▶ **DESCRIPTION OF THE TASK**
What you return must be an exact copy of the lines in the listing below between the line holding "The target is" and the line holding "structure tokens, strides", inclusive, and nothing more.

(MATERIALS PROVIDED Opens)

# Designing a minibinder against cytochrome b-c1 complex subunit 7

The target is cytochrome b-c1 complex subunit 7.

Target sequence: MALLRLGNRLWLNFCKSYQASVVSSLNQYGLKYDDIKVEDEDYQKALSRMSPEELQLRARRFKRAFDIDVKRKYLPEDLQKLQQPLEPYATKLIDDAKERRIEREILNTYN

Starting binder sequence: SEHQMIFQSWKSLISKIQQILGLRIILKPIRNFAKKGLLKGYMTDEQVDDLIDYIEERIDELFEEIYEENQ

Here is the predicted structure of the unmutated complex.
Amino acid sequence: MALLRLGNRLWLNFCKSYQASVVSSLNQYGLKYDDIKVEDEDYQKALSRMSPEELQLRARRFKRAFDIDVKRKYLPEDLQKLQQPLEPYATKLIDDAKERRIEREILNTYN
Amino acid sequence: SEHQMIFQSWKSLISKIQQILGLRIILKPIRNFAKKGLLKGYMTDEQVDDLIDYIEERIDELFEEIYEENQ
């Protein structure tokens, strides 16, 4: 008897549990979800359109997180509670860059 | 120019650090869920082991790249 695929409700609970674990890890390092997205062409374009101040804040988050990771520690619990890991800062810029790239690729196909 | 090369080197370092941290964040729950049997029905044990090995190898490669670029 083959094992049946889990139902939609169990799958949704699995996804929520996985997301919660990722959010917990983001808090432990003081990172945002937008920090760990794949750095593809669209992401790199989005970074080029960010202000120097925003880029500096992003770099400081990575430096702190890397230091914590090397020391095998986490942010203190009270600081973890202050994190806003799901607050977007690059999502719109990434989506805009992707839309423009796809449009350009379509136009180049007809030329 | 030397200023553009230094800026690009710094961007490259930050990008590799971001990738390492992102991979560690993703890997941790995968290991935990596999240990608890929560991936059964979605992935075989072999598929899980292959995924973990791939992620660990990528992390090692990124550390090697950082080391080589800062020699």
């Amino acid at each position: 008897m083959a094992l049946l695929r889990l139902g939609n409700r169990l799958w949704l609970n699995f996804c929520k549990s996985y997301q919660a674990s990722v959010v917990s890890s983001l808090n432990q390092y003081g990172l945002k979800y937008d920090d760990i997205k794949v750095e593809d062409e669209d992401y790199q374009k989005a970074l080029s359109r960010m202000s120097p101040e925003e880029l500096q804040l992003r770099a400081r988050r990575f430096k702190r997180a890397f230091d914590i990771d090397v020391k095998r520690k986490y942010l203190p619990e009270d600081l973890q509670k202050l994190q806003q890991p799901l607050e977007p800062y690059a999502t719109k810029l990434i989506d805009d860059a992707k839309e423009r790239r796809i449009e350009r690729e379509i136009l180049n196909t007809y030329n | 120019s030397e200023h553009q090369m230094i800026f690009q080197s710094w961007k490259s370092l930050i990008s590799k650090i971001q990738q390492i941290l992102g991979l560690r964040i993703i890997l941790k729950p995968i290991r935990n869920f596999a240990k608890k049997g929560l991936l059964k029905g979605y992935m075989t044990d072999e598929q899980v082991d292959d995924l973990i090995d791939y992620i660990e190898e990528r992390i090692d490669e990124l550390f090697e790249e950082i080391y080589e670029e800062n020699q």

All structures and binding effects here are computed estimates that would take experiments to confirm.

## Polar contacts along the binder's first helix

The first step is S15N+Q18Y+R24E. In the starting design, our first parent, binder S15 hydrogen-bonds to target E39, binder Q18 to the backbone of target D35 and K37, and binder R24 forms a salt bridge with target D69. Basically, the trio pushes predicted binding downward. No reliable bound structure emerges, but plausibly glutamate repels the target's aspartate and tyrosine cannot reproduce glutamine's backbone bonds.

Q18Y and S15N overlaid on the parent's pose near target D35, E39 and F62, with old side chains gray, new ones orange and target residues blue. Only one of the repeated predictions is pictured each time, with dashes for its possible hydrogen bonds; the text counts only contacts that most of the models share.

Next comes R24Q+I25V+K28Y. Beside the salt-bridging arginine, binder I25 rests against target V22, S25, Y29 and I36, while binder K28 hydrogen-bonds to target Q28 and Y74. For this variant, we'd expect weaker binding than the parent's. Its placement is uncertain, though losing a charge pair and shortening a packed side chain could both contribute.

(MATERIALS PROVIDED Closes)

▶ **EXERCISE RESPONSE**
The target is cytochrome b-c1 complex subunit 7.

Target sequence: MALLRLGNRLWLNFCKSYQASVVSSLNQYGLKYDDIKVEDEDYQKALSRMSPEELQLRARRFKRAFDIDVKRKYLPEDLQKLQQPLEPYATKLIDDAKERRIEREILNTYN

Starting binder sequence: SEHQMIFQSWKSLISKIQQILGLRIILKPIRNFAKKGLLKGYMTDEQVDDLIDYIEERIDELFEEIYEENQ

Here is the predicted structure of the unmutated complex.
Amino acid sequence: MALLRLGNRLWLNFCKSYQASVVSSLNQYGLKYDDIKVEDEDYQKALSRMSPEELQLRARRFKRAFDIDVKRKYLPEDLQKLQQPLEPYATKLIDDAKERRIEREILNTYN
Amino acid sequence: SEHQMIFQSWKSLISKIQQILGLRIILKPIRNFAKKGLLKGYMTDEQVDDLIDYIEERIDELFEEIYEENQ
């Protein structure tokens, strides 16, 4: 008897549990979800359109997180509670860059 | 120019650090869920082991790249 695929409700609970674990890890390092997205062409374009101040804040988050990771520690619990890991800062810029790239690729196909 | 090369080197370092941290964040729950049997029905044990090995190898490669670029 083959094992049946889990139902939609169990799958949704699995996804929520996985997301919660990722959010917990983001808090432990003081990172945002937008920090760990794949750095593809669209992401790199989005970074080029960010202000120097925003880029500096992003770099400081990575430096702190890397230091914590090397020391095998986490942010203190009270600081973890202050994190806003799901607050977007690059999502719109990434989506805009992707839309423009796809449009350009379509136009180049007809030329 | 030397200023553009230094800026690009710094961007490259930050990008590799971001990738390492992102991979560690993703890997941790995968290991935990596999240990608890929560991936059964979605992935075989072999598929899980292959995924973990791939992620660990990528992390090692990124550390090697950082080391080589800062020699």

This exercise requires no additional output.